Provision is made in Deuteronomy (24.1-4) for ending a marriage under particular circumstances, and this is the line taken in Matthew’s rendition of the same episode: “Is it lawful for a man to divorce his wife for any cause?” (Matthew 19.9).
Mark leaves matters more open, and although Jesus could have acknowledged the differing views of conservative interpreters, who thought that there were very few causes for divorce, and liberals, who were prepared to grant divorce on quite slender grounds, he does not do this. Instead, he points out that the additional permission came about because of human failure to live up to the standards set by God at the very beginning.
There was, Bishop Tom Wright points out, a particular case in the Pharisees’ minds: the marriage of Herod to his former sister-in-law after his own divorce (Mark for Everyone, SPCK, 2001). How satisfying it would have been to persuade Jesus to condemn the king. But that should not distract contemporary readers from the extraordinary difficulties of this discussion in a society where many who hear it read in church will personally have experienced the hurt of divorce, and will know at first hand the many and complex factors that bring marriages to an end.
The explanation that Jesus gives privately to the disciples seems to offer an inflexible pronouncement (Mark 10.10-12). Rather than attempt to find reasons to discount it, we might turn to a less clear-cut matter. It is hard to know exactly what is meant by the “hardness of heart” that Jesus recognises in the Pharisees (Mark 10.5), but a very similar expression is found as he heals the man with the withered hand in the synagogue on the sabbath.

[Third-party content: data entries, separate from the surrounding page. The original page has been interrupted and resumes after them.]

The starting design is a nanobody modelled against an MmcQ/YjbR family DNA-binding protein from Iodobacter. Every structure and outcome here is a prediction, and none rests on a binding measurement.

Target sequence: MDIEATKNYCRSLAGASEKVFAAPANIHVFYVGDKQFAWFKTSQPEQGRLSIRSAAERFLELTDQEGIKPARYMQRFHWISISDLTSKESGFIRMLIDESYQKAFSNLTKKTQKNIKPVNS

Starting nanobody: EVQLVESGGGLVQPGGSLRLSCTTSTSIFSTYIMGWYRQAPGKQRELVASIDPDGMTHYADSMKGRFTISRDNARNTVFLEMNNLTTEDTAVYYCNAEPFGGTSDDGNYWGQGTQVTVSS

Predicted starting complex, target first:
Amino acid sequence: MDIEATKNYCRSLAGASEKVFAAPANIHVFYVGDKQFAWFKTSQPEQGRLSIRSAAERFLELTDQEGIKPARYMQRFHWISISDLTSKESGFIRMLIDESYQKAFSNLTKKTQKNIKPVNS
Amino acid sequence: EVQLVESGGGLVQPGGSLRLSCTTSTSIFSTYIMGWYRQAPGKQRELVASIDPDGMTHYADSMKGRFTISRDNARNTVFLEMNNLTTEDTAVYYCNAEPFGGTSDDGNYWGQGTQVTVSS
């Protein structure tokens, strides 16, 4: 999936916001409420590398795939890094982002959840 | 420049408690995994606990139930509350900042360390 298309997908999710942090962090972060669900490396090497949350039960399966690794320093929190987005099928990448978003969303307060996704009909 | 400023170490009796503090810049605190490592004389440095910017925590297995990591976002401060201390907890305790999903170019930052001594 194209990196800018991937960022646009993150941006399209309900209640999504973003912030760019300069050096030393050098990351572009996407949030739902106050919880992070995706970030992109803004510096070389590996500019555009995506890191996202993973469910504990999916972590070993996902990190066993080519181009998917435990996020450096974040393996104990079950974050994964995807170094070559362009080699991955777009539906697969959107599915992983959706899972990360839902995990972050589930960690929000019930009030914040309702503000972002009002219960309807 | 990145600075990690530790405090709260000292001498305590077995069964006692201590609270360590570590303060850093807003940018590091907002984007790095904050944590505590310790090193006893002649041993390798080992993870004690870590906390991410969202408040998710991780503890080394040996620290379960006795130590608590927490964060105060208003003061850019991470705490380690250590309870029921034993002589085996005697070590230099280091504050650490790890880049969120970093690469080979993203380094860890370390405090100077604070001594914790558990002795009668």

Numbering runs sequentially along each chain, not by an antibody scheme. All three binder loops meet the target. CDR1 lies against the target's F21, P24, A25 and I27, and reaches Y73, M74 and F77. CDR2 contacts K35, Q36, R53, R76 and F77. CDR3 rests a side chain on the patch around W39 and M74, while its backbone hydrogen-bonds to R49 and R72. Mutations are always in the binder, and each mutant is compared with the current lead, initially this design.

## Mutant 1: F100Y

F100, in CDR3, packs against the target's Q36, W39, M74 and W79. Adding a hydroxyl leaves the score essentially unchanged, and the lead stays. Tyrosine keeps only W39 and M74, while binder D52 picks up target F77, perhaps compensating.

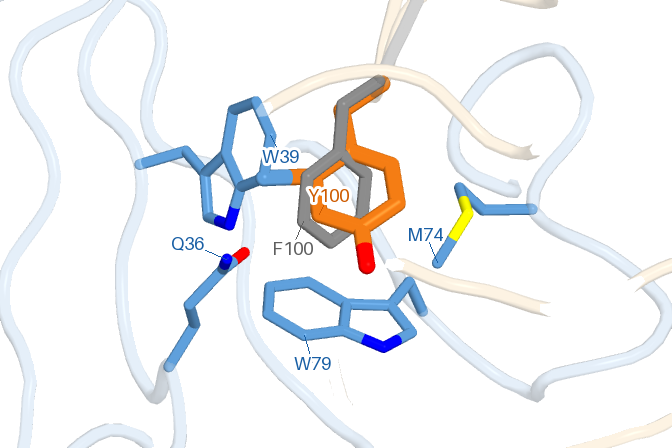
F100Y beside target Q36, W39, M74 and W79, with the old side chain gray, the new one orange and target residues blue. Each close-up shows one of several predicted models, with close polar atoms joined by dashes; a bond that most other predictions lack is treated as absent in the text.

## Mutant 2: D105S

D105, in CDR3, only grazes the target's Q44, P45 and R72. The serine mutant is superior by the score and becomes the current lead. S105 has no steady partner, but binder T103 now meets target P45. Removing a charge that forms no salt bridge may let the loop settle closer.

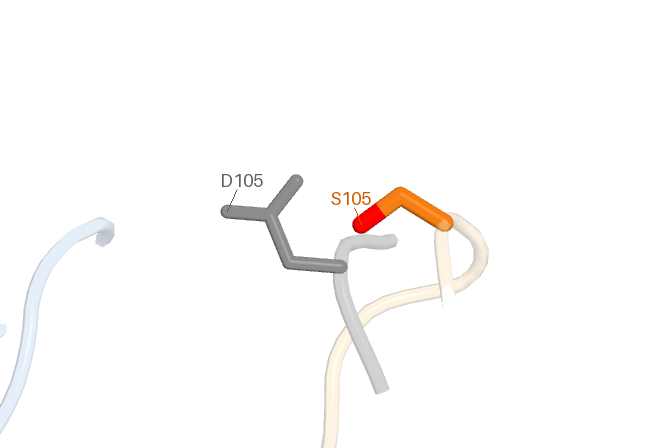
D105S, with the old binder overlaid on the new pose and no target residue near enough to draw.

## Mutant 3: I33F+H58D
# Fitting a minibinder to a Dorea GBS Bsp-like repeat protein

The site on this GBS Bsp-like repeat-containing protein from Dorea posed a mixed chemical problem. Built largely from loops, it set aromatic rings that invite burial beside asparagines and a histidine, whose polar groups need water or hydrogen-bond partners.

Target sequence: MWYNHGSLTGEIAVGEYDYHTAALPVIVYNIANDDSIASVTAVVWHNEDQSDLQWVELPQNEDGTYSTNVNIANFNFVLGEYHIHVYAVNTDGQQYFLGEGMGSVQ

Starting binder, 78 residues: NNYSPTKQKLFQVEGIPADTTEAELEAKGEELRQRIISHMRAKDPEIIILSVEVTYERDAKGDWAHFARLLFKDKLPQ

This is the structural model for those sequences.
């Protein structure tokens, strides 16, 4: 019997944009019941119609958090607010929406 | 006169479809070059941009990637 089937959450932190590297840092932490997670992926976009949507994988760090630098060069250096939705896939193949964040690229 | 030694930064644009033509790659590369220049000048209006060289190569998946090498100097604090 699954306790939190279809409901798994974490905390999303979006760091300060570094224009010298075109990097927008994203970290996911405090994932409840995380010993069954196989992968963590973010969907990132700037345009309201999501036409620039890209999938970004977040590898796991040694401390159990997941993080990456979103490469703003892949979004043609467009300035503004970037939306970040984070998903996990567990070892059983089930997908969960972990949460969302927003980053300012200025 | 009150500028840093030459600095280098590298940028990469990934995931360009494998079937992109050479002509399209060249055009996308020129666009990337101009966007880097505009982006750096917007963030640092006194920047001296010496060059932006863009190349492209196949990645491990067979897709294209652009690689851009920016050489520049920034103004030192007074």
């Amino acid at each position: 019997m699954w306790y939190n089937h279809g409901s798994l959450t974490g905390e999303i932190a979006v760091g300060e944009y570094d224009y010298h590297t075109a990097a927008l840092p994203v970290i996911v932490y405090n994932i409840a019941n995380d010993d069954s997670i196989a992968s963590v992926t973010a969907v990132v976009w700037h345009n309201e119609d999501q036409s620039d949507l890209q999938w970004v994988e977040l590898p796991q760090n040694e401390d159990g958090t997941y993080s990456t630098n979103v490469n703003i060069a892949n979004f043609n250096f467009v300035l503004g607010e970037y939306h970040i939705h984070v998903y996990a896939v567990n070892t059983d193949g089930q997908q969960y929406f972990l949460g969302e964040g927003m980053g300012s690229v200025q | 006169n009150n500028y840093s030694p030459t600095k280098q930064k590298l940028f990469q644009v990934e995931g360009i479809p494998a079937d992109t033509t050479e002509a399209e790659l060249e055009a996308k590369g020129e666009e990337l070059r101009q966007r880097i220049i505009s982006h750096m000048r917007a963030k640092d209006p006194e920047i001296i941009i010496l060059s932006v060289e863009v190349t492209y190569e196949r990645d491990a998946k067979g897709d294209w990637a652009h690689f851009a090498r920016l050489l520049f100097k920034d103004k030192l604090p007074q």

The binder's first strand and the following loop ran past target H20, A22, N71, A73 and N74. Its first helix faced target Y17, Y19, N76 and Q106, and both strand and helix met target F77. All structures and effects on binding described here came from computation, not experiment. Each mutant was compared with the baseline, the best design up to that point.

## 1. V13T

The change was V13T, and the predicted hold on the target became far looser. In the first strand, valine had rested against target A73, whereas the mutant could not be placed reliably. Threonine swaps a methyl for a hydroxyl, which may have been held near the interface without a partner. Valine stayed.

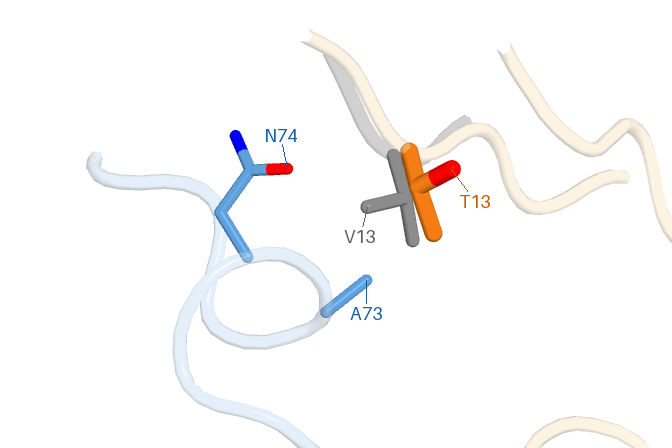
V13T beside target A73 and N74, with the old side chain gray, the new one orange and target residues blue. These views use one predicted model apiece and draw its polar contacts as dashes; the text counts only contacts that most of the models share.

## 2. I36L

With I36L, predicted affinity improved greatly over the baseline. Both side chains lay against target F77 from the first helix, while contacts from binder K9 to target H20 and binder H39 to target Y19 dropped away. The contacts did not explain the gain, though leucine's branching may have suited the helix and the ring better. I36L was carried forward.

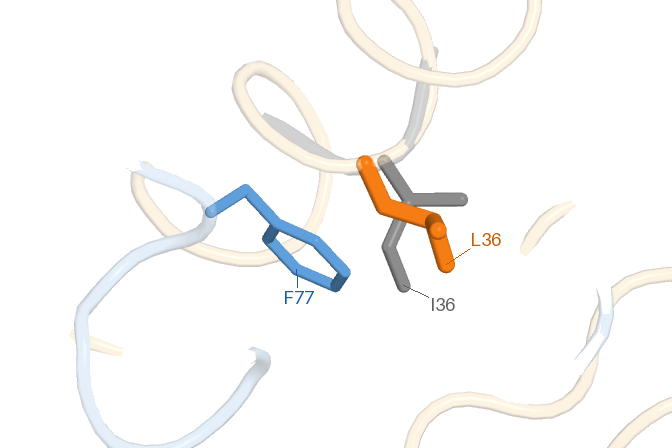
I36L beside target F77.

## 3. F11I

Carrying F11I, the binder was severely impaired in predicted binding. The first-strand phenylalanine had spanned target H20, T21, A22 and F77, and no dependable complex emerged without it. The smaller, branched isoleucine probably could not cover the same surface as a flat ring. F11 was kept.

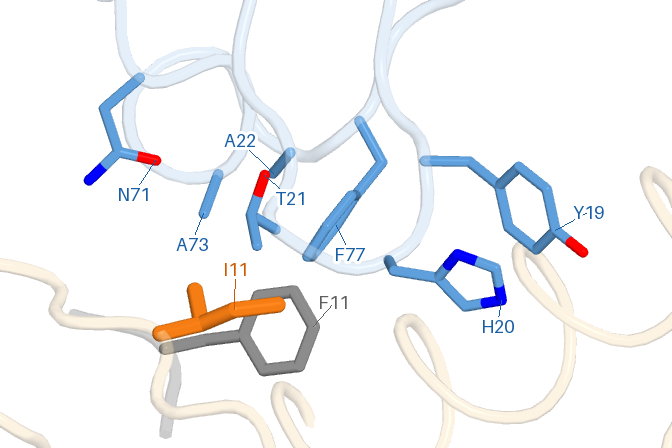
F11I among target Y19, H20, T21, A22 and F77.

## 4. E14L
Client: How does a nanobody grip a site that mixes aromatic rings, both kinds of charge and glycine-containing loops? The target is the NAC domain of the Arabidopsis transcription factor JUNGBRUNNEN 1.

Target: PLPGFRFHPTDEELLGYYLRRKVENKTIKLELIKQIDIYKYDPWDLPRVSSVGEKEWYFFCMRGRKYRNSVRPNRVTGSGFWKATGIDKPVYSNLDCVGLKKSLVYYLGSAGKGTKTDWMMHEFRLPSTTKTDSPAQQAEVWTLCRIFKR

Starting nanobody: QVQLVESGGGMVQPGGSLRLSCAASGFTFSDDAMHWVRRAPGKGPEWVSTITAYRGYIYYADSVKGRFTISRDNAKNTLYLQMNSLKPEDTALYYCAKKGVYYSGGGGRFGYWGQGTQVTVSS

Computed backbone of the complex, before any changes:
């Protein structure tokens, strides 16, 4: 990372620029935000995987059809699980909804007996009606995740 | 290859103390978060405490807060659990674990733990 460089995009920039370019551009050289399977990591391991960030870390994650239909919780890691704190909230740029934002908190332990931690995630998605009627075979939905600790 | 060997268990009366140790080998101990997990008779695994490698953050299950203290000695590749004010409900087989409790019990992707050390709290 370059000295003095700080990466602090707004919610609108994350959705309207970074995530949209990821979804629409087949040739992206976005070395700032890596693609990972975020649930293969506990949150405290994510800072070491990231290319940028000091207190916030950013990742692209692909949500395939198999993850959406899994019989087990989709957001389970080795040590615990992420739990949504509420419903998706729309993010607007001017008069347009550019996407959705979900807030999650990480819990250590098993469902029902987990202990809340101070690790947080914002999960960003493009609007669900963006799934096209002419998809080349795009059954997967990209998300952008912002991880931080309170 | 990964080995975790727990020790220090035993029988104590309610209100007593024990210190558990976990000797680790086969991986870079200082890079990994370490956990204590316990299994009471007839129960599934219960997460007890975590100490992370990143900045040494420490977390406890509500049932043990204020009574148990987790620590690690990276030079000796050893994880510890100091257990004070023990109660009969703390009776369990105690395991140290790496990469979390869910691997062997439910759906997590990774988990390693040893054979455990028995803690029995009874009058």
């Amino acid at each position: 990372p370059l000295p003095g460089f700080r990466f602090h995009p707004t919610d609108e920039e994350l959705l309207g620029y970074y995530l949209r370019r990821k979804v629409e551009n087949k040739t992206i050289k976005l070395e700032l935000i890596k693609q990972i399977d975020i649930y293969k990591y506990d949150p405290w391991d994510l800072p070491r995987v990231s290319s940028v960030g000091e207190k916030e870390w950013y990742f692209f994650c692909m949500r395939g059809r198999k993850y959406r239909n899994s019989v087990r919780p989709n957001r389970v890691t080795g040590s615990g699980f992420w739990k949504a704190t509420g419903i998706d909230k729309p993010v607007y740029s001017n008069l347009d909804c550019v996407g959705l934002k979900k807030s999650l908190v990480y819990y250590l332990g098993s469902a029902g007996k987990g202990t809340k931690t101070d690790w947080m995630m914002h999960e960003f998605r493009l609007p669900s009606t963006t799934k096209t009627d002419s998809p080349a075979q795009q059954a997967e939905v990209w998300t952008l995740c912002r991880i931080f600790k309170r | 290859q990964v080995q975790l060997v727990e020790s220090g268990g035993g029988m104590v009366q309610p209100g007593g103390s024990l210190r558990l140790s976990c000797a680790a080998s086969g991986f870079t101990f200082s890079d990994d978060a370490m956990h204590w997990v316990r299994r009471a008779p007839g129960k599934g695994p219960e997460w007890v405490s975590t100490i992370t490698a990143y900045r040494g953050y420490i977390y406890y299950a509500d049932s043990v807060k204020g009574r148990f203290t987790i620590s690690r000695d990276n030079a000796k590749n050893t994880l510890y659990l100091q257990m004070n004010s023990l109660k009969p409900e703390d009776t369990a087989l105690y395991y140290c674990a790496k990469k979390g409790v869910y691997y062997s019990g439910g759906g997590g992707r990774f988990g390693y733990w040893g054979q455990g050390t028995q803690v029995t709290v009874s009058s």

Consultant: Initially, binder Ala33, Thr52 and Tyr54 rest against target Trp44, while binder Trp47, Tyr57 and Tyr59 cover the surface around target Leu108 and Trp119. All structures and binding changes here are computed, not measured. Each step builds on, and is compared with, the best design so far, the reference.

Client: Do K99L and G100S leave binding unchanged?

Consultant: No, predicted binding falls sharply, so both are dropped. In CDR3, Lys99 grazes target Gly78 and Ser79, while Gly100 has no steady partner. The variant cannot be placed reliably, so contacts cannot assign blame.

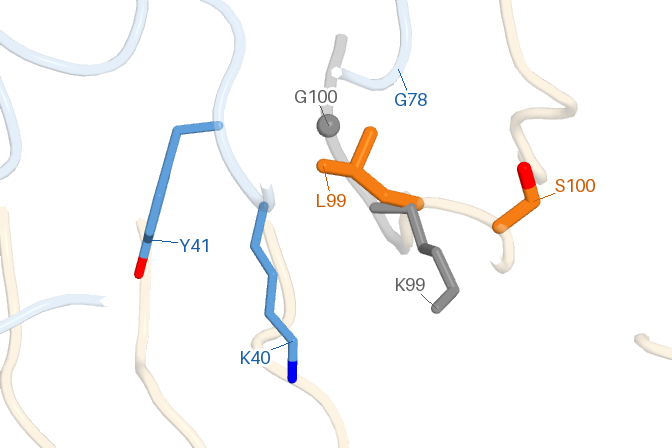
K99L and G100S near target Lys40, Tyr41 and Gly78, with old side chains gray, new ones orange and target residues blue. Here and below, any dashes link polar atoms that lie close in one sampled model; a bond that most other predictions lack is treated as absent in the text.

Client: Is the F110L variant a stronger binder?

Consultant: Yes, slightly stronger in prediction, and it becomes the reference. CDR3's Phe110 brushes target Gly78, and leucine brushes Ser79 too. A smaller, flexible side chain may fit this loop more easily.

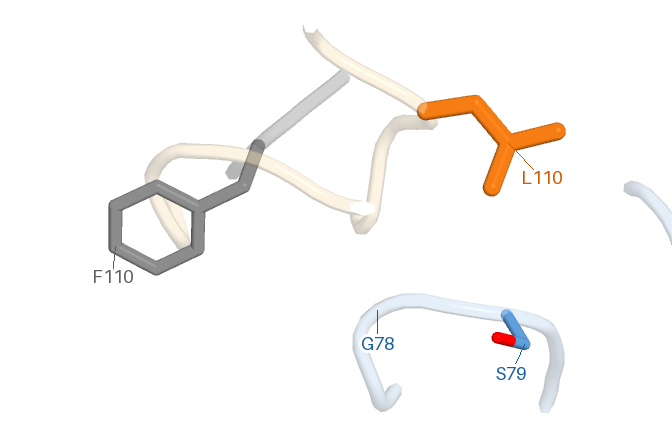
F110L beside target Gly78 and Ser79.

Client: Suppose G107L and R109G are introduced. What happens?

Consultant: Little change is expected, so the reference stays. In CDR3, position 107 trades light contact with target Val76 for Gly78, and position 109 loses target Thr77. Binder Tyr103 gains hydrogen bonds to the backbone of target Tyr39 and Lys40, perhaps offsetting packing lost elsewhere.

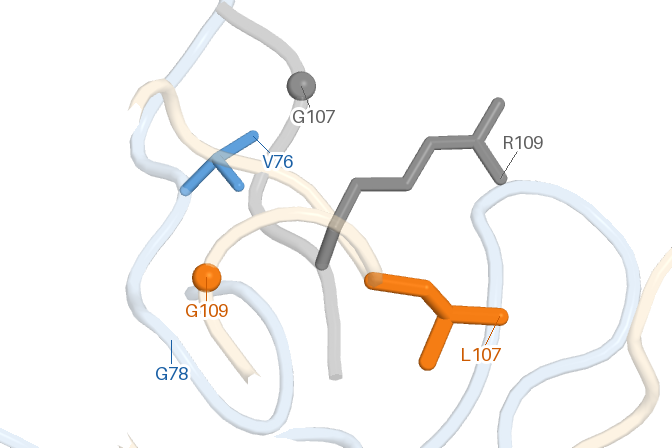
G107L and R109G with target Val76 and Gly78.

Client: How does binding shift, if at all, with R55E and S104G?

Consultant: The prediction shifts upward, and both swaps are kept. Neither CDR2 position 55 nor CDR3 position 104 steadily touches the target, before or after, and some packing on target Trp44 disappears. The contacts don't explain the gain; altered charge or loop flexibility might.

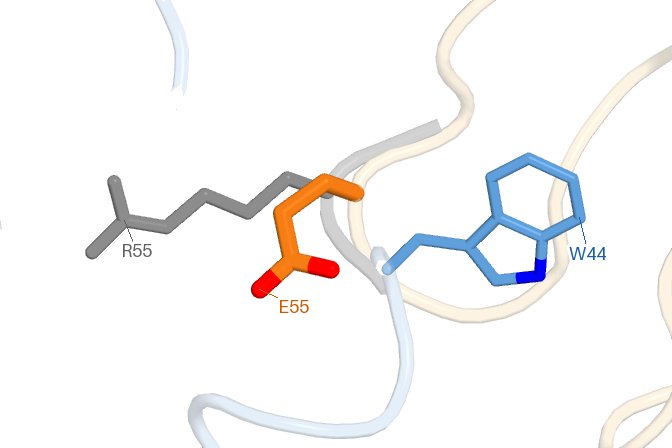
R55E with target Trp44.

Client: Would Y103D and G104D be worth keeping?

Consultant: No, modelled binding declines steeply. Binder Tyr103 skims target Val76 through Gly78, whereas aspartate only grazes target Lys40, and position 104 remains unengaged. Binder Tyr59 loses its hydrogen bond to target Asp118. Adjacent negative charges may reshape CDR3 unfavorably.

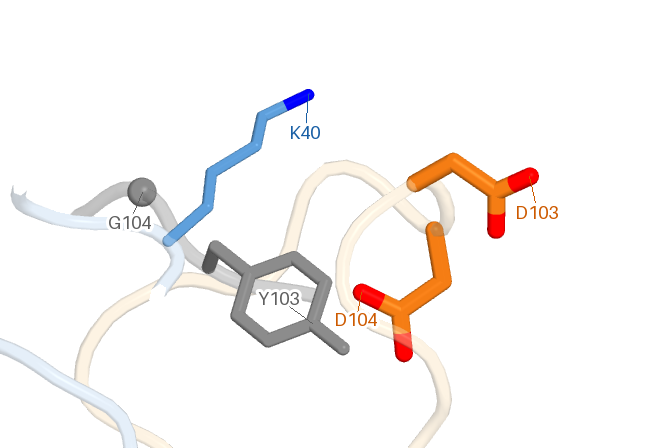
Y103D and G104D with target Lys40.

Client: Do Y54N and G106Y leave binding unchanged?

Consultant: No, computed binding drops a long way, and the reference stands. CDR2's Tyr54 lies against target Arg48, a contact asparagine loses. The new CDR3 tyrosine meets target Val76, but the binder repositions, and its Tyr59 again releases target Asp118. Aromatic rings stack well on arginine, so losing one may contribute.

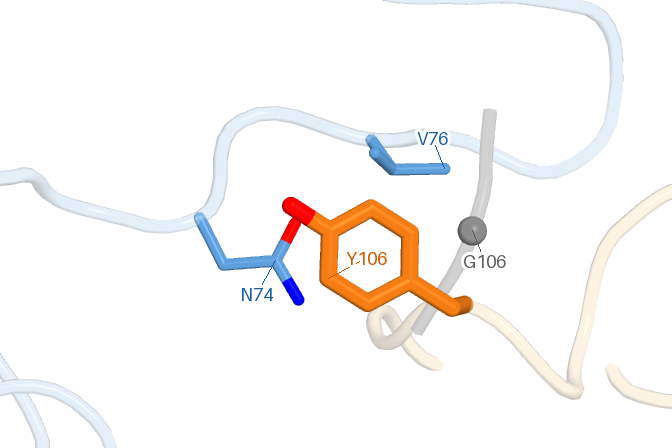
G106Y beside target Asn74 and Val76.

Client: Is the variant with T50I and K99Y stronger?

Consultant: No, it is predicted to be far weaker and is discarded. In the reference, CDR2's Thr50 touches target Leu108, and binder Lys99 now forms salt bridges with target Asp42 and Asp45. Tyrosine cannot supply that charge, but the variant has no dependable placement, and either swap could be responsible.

On that occasion, the meaning is clear. Jesus is grieved and angry at an attitude that would place rigid rules above the saving transformation of human life (Mark 3.4-5).
The narrative moves abruptly on to the arrival of parents with their children, presumably seeking blessing and healing (Mark 10.13). The disciples must share him again, in the midst of this privileged time alone, and only in sharing him will they learn properly what he has to teach them.
They have seen him take a child as the picture of a precious citizen of God’s Kingdom once before (Mark 9.33-37). Now he asks them to be childlike receivers of the gift of the Kingdom: people of no social status who are delighted to be given something, not defenders of the rules that exclude others from admission.
That salvation and elevation to glory are the destiny of flawed human creatures is the dazzling announcement of the writer of the Letter to the Hebrews. The Revd Dr Tim Jenkins (whose deep and luminous reading of this book in a series of sermons is available electronically at www.jesus.cam.ac.uk/chapel-choir), recommends learning Hebrews 1.1-4 by heart.
It prepares the ground for the next chapter, which notes that God finally chooses to speak to us not through angels, but through his Son; who takes on our nature in every respect, and undergoes suffering and death to make us perfect (Hebrews 2.10-12). In Christ we are all offered a better chance and a “crown of everlasting glory”.